The Harzburg Front (German: Harzburger Front) was a short-lived radical right-wing, anti-democratic political alliance in Weimar Germany, formed in 1931 as an attempt to present a unified opposition to the government of Chancellor Heinrich Brüning. It was a coalition of the national conservative German National People's Party (DNVP) under millionaire press-baron Alfred Hugenberg with Adolf Hitler's NSDAP Nazi Party, the leadership of the Stahlhelm paramilitary veterans' association, the Agricultural League and the Pan-German League organizations.
The Front formed on Sunday, 11 October 1931 at a convention of representatives of the varying political groupings styling themselves the "national opposition" at the spa town of Bad Harzburg in the Free State of Brunswick, where the Nazi Dietrich Klagges had just been elected State Minister of the Interior. By choosing the province, the organizers avoided a rigid approval procedure conducted by the Social Democratic Prussian government as well as possible Communist protests. Several local communists were nevertheless arrested being charged with sedition and compromising public security. Many Harzburg citizens appreciated the gathering (and the accompanying revenues).

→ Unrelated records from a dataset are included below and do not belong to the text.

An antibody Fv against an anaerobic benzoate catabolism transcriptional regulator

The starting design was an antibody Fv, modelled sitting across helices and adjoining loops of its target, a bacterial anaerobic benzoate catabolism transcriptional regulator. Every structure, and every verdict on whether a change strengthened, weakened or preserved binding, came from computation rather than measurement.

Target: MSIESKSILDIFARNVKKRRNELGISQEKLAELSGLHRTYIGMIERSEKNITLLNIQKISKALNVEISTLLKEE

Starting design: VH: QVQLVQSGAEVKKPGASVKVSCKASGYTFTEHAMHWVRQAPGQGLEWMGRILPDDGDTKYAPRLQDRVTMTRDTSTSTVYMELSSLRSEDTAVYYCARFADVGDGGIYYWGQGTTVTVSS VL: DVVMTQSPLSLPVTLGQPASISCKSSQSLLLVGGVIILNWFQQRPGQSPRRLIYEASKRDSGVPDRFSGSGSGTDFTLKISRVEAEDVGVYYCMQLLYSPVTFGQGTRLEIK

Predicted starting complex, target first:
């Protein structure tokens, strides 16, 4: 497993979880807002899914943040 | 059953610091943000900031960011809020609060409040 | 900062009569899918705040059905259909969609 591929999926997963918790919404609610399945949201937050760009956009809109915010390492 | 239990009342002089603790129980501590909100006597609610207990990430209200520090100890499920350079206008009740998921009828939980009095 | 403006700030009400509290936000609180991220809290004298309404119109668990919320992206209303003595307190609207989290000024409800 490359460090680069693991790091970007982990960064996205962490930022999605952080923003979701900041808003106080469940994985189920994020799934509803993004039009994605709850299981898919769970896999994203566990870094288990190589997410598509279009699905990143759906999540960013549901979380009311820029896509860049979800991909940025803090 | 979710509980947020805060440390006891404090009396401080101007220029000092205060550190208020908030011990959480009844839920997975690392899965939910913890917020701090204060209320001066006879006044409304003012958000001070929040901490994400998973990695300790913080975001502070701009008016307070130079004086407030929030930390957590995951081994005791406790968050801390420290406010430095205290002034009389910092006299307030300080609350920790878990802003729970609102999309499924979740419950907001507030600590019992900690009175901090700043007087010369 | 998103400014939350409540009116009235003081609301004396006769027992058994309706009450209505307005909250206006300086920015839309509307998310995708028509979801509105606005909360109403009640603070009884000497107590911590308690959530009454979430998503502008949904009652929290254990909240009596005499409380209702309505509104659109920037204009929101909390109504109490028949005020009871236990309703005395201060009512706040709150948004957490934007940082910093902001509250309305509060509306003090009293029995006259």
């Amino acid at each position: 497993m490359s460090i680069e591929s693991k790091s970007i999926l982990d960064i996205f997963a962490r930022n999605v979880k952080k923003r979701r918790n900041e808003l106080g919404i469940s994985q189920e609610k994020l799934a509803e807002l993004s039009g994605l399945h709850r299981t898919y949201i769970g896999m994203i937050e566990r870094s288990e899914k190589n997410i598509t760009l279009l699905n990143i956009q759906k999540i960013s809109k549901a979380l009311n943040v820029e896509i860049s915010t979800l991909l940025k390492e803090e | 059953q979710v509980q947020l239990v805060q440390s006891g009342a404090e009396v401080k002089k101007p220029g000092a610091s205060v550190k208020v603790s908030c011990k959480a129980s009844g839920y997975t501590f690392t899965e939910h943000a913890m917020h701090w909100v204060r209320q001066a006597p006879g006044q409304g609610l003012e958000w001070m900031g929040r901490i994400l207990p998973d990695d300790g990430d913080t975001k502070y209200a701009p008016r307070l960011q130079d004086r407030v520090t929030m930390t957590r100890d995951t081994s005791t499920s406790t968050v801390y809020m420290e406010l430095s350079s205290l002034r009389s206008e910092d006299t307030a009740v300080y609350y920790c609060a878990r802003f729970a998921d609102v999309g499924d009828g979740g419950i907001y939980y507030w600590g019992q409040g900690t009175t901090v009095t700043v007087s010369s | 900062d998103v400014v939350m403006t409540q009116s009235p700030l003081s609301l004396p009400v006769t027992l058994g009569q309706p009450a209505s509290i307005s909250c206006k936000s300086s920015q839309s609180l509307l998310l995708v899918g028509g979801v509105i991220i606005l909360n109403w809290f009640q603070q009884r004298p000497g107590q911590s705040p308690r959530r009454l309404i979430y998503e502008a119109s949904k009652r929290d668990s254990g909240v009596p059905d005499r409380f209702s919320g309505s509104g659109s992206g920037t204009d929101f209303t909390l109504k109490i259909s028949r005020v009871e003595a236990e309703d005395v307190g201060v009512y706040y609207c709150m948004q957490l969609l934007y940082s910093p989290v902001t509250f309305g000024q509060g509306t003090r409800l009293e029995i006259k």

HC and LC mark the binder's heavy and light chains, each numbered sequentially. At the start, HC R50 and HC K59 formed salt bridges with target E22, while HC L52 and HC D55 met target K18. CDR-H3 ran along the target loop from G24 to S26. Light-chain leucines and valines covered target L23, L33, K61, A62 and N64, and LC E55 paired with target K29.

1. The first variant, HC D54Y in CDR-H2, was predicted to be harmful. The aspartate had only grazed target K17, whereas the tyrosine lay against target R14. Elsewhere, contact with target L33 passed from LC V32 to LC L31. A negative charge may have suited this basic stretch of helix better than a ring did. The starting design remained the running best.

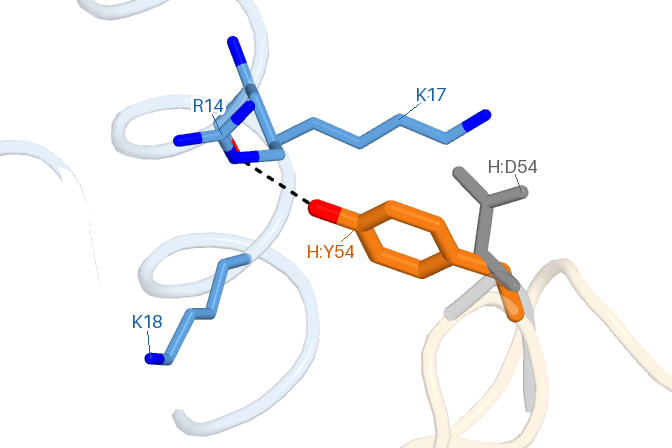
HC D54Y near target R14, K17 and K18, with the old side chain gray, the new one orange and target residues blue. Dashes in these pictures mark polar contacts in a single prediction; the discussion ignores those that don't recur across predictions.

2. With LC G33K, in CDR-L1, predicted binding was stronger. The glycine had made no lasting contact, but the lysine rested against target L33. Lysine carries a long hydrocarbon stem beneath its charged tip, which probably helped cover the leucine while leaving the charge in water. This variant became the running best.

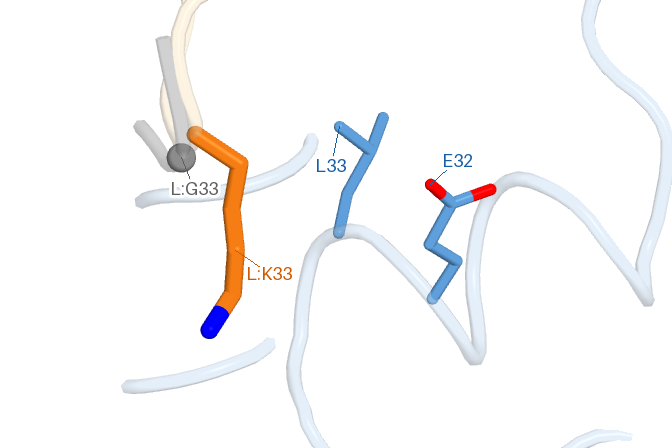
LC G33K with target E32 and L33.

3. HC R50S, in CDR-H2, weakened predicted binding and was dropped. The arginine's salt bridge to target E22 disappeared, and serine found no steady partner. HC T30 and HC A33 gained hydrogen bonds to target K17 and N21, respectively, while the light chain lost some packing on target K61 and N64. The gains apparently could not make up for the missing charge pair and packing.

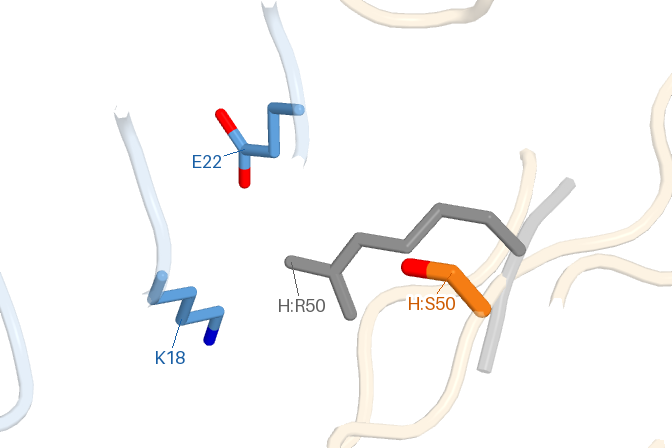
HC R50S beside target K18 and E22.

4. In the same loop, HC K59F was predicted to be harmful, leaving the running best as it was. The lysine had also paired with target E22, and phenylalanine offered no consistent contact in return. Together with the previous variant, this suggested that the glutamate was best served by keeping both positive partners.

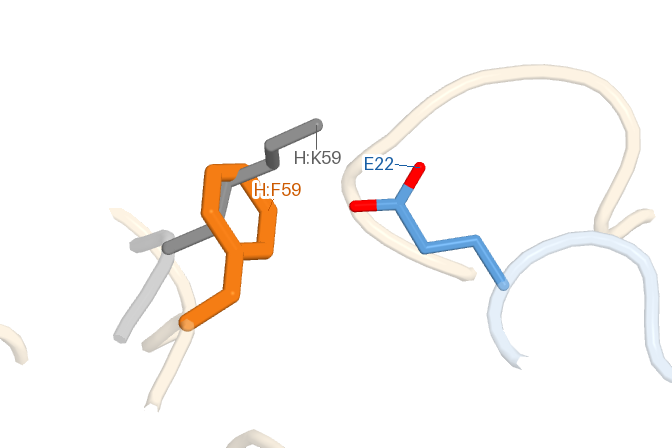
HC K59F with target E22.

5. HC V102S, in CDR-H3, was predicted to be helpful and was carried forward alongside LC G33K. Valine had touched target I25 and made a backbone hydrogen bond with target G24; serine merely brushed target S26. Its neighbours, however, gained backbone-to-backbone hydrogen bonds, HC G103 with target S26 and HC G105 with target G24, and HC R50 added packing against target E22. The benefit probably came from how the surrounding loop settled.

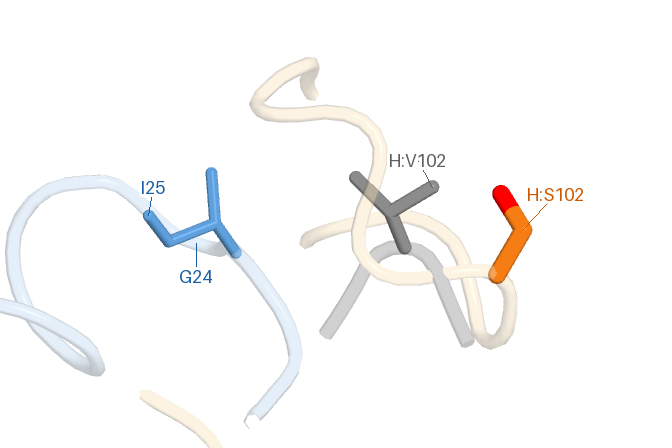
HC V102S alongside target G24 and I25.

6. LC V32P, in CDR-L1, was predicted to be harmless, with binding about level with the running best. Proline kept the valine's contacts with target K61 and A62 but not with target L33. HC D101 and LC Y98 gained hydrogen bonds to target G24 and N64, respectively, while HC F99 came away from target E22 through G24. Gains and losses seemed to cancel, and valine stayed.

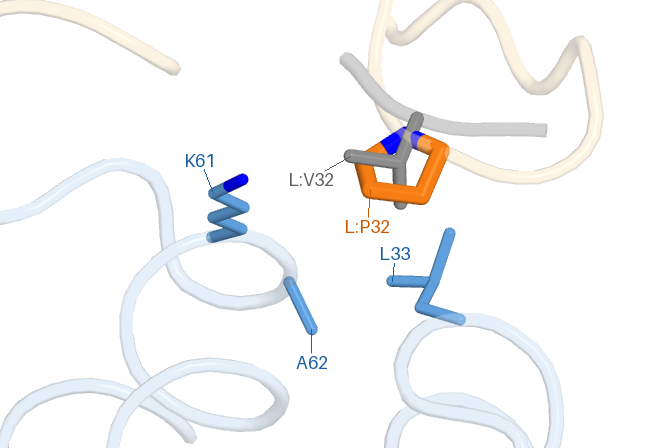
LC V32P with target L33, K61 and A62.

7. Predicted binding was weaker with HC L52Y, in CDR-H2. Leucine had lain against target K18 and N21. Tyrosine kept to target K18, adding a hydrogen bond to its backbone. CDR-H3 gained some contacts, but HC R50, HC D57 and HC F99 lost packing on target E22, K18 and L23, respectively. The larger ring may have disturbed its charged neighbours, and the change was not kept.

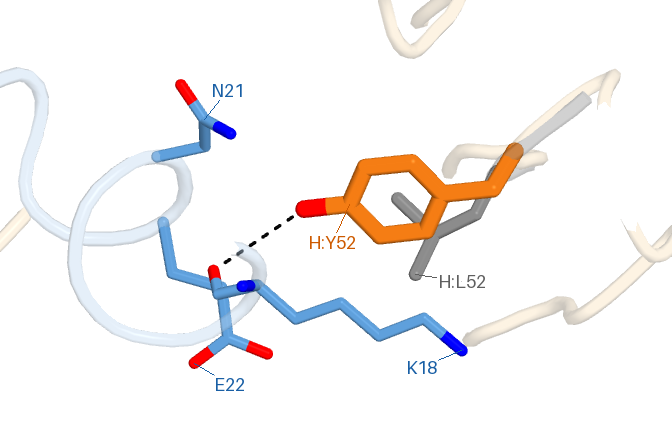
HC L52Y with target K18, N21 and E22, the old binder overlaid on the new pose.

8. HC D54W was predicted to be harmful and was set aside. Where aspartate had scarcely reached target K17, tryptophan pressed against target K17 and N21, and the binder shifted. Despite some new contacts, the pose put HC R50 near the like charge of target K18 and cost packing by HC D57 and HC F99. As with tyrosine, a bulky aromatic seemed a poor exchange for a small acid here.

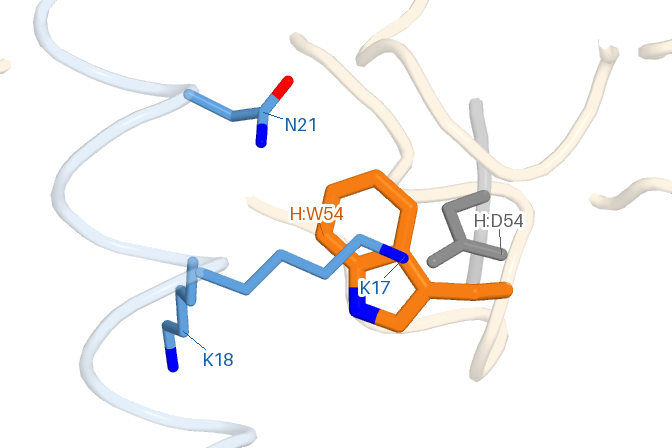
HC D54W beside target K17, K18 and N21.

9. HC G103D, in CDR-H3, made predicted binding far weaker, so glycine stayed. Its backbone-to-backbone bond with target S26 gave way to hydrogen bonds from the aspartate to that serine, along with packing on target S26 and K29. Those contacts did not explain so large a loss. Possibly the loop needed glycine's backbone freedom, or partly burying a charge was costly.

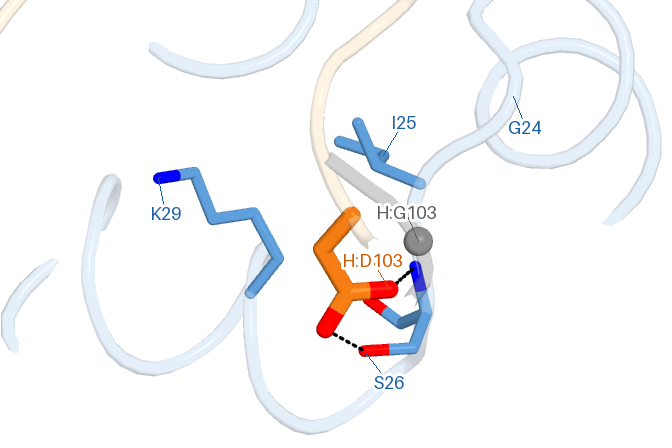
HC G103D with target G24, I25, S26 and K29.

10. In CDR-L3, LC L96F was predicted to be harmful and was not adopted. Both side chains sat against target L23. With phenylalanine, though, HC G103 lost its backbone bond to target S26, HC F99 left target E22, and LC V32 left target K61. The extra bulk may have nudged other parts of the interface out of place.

The participating organizations had already undertaken the ultimately unsuccessful joint "Liberty Law" campaign against the Young Plan on war reparations in 1929, by which Hitler had become an accepted ally of anti-democratic national conservative circles. In the course of the Great Depression, the Reich government under the Social Democratic chancellor Hermann Müller had broken up in March 1930, whereafter former Chief of the German General Staff and Reich President Field Marshal Paul von Hindenburg had promoted the succession of Centre politician Heinrich Brüning in order to rule by authoritarian Article 48 emergency decrees. His policies however intensified the crisis and in the election of September 1930, the Nazi Party made the breakthrough with 18.2% of the vote cast (+15.7%), while the DNVP dropped to 7.0% (-7.3%). Hitler had outpaced his conservative associates and though he reluctantly assented to appear at Bad Harzburg, he had no intention to serve as Hugenberg's assistant.